Михаил Васильевич закончил осмотр, отклонился и выпрямил сухую фигуру.
– Так. Начнем, ракетчик, новые уколы. Будем помогать организму делать нужную работу.
– Мне все равно. И уколы… Делайте что угодно. Я подопытный кролик – вытерплю все!
Поздно понял, что опять сорвался. Большие глаза "мигенькой" испуганно расширились. А хирург положил мне руку на плечо.
– Э-э, слышал, вы – герой. Но, как говорил один философ, пусть покинет меня все, только бы не покинуло мужество. И не подопытный вы кролик, а человек, которого собираемся вылечить. – Левая рука его, лежавшая на коленке, вдруг сжалась в увесистый, жилистый кулак, а пупырчатая, гусиная кожа на шее побагровела. Он обернулся к сестре. – Все. Вечером первый укол.
Поднявшись, он ушел, а сестра подступила ко мне:
– Что ж ты, мигенький? А? Ты уж крепись… Все будет хорошо. Еще немного…
Добрая душа! Ей было жалко и меня, и врача, которого я, наверное, обидел.
Вскоре и она ушла – получать лекарства для будущих уколов.
А я думаю. Крутиков… Не случись тогда у меня с ним "все наперекосяк", не перевели бы из вычислителей в огневики, не оказался бы вместе с Долговым, а потом и тут, в палате, на госпитальной койке. Простая цепь зависимостей. Роковые случайности… Или не так? И в жизни все обусловлено, все происходит по законам, строгим, неумолимым и неведомым?
После войскового приемника рвался к технике – даже сам не понимал этой своей прыти, – рассчитывал, начнется настоящее дело! От шагистики, как про себя называл строевую подготовку, монотонного чтения уставных статей, школярского повторения их, пока проходил "курс молодого солдата", меня мутило. Отдушиной были ознакомительные занятия на технике. Нас приводили в парк, под дощатый навес, где стояли установки, или за три километра, на "выгон" – лесок, обнесенный колючей проволокой. Тут нам показывали маневренность установок, знакомили с боевой работой расчета. Ракета лежала почти в горизонтальном положении, скрытая в металлическом ребристом цилиндре, и только утолщенная остроносая, словно набалдашник, зеленая голова ее торчала снаружи. Расчет по команде стремглав бросался в люки, установка ревела двигателем, окутывалась сизым дымом и срывалась с места, лязгала гусеницами. Ломая мелкий кустарник, исчезала за деревьями. Я, кажется, забывал в такую минуту, что войсковичок, салага и что стою в строю таких же, с разинутыми ртами парней. А рядом восторженно бубнил в самое ухо Пушкарев:
– Гляди, пошла! Эх ты, милая! Круши, ломай. Сила! Давай!…

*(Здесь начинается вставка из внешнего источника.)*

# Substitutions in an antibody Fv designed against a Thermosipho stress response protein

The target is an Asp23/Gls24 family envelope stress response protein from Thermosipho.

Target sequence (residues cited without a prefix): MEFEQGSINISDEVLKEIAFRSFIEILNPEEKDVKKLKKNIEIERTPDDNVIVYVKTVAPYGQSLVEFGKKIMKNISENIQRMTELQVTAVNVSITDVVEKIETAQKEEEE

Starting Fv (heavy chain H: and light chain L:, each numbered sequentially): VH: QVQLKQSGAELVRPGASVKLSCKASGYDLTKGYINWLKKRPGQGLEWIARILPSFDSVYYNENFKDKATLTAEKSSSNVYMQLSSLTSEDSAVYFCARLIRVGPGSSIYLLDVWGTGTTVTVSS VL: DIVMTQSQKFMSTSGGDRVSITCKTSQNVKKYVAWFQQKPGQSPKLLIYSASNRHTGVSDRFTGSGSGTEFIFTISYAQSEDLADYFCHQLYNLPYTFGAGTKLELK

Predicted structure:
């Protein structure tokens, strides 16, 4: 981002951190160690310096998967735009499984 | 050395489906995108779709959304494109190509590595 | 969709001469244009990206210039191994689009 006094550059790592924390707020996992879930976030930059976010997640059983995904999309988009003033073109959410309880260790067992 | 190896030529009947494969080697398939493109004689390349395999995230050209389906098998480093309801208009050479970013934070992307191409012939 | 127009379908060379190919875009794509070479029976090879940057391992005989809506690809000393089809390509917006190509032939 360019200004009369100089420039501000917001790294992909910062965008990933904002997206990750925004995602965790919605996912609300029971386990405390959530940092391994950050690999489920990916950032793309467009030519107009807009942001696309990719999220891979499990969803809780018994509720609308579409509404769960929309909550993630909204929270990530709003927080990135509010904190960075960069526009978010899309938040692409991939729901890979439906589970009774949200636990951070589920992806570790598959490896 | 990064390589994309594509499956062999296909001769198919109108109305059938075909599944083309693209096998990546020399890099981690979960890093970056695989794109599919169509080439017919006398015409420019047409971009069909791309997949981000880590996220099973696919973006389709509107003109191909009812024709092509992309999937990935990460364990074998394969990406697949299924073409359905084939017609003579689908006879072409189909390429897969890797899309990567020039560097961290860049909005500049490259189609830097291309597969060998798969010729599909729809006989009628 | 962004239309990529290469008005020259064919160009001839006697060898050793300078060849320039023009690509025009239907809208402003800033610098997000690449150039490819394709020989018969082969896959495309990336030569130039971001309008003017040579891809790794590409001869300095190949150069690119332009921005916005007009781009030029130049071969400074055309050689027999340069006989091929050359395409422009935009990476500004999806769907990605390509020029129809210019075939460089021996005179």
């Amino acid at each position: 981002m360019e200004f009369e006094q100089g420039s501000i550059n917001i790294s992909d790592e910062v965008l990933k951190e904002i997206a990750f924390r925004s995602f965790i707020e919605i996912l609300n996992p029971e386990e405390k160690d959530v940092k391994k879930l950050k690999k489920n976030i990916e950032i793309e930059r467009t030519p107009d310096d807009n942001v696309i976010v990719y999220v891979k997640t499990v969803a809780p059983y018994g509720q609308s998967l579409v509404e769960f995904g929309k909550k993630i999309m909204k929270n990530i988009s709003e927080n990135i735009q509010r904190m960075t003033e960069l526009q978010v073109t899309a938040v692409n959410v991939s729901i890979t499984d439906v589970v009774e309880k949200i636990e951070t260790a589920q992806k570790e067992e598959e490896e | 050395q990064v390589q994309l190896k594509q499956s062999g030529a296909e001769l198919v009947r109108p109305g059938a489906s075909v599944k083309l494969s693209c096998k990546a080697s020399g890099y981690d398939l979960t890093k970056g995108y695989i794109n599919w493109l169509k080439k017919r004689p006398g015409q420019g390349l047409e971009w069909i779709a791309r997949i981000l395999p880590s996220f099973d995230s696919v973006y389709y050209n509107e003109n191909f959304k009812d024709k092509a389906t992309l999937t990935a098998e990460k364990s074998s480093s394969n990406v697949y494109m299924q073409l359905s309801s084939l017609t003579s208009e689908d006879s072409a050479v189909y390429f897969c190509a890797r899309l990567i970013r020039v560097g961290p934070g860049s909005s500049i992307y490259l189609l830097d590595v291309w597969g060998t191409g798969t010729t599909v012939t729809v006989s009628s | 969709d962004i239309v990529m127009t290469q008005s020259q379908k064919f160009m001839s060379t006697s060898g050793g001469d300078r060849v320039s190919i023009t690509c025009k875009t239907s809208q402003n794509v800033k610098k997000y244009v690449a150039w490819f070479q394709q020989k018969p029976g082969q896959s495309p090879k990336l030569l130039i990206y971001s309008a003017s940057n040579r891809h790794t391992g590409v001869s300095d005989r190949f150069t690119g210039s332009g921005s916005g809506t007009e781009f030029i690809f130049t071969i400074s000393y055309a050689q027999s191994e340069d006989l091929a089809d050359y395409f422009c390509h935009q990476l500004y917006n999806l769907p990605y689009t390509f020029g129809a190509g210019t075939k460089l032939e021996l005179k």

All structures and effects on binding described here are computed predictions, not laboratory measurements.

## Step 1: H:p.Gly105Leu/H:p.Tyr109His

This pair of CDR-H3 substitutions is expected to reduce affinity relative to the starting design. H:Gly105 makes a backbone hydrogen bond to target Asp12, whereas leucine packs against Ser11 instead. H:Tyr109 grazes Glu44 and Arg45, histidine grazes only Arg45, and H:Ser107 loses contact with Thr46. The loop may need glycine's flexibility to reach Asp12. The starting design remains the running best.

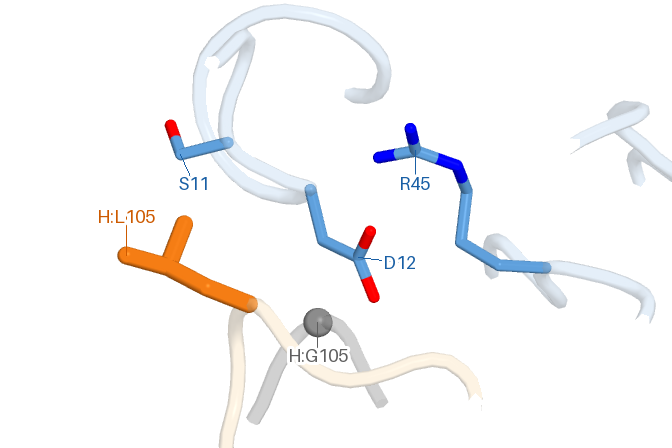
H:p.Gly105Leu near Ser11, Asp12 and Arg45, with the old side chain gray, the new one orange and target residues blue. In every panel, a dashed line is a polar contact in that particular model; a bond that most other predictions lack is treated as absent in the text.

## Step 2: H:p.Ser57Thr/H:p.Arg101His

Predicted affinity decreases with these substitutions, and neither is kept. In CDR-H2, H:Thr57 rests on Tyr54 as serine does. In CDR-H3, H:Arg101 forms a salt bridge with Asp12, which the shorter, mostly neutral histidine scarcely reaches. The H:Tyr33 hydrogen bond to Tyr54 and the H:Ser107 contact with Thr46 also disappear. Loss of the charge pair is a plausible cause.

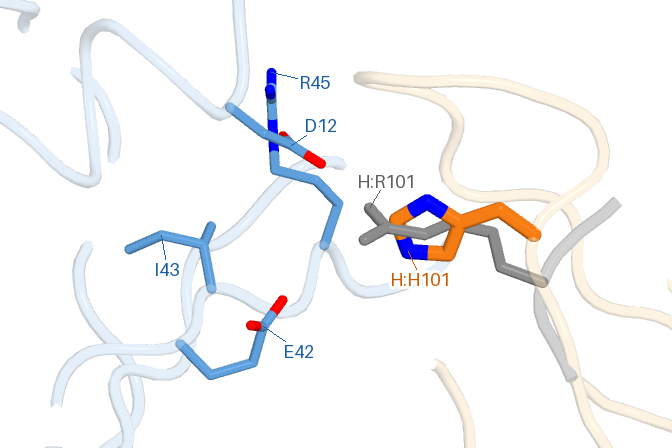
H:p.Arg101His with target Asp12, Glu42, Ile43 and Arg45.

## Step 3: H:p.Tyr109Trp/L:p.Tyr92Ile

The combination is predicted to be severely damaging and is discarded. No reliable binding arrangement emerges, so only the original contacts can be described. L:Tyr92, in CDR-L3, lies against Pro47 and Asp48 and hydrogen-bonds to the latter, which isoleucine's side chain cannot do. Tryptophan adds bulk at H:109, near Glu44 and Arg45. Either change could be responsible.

Нас отводили на опушку, к месту, где установка должна была занять боевую позицию. Она выскакивала из леса с шумом и грохотом, подминала с треском кустарник. Развернувшись, останавливалась точно вкопанная. К приборам припадали наводчики, ракета начинала задирать свой нос. И опять рядом восторженный скорый голосок:
– Такая, брат, штучка поцелует так поцелует! Не-прия-а-тно! На том свете в цыганском поту ворочаться будешь.
– Отвяжись, – просил я его.
Пушкарев не обижался и умолкал всего на несколько минут.
Да, рассчитывал – начнется настоящее дело. Но ошибся. Проходили первые дни, а нас пичкали занятиями в классе, и опять – уставы, физо, строевая…
К младшему сержанту Крутикову я сразу почувствовал неприязнь. Невысокий, с женственно-мягким лицом, тонкой талией, Крутиков был еще и щеголеват: грудь держал колесом, перешитые "по себе" брюки туго обтягивали икры ног, гимнастерка под ремнем, стянувшим талию, подгибалась так, что подол ее превращался в узенькую полоску. Выходило на кавказский манер. Четыре значка на груди Крутикова всегда горели надраенным золотом. Прикреплены они были к гимнастерке не просто: под каждым пластмассовая по форме вырезанная прокладка – белый аккуратный ободок выступал вокруг значка.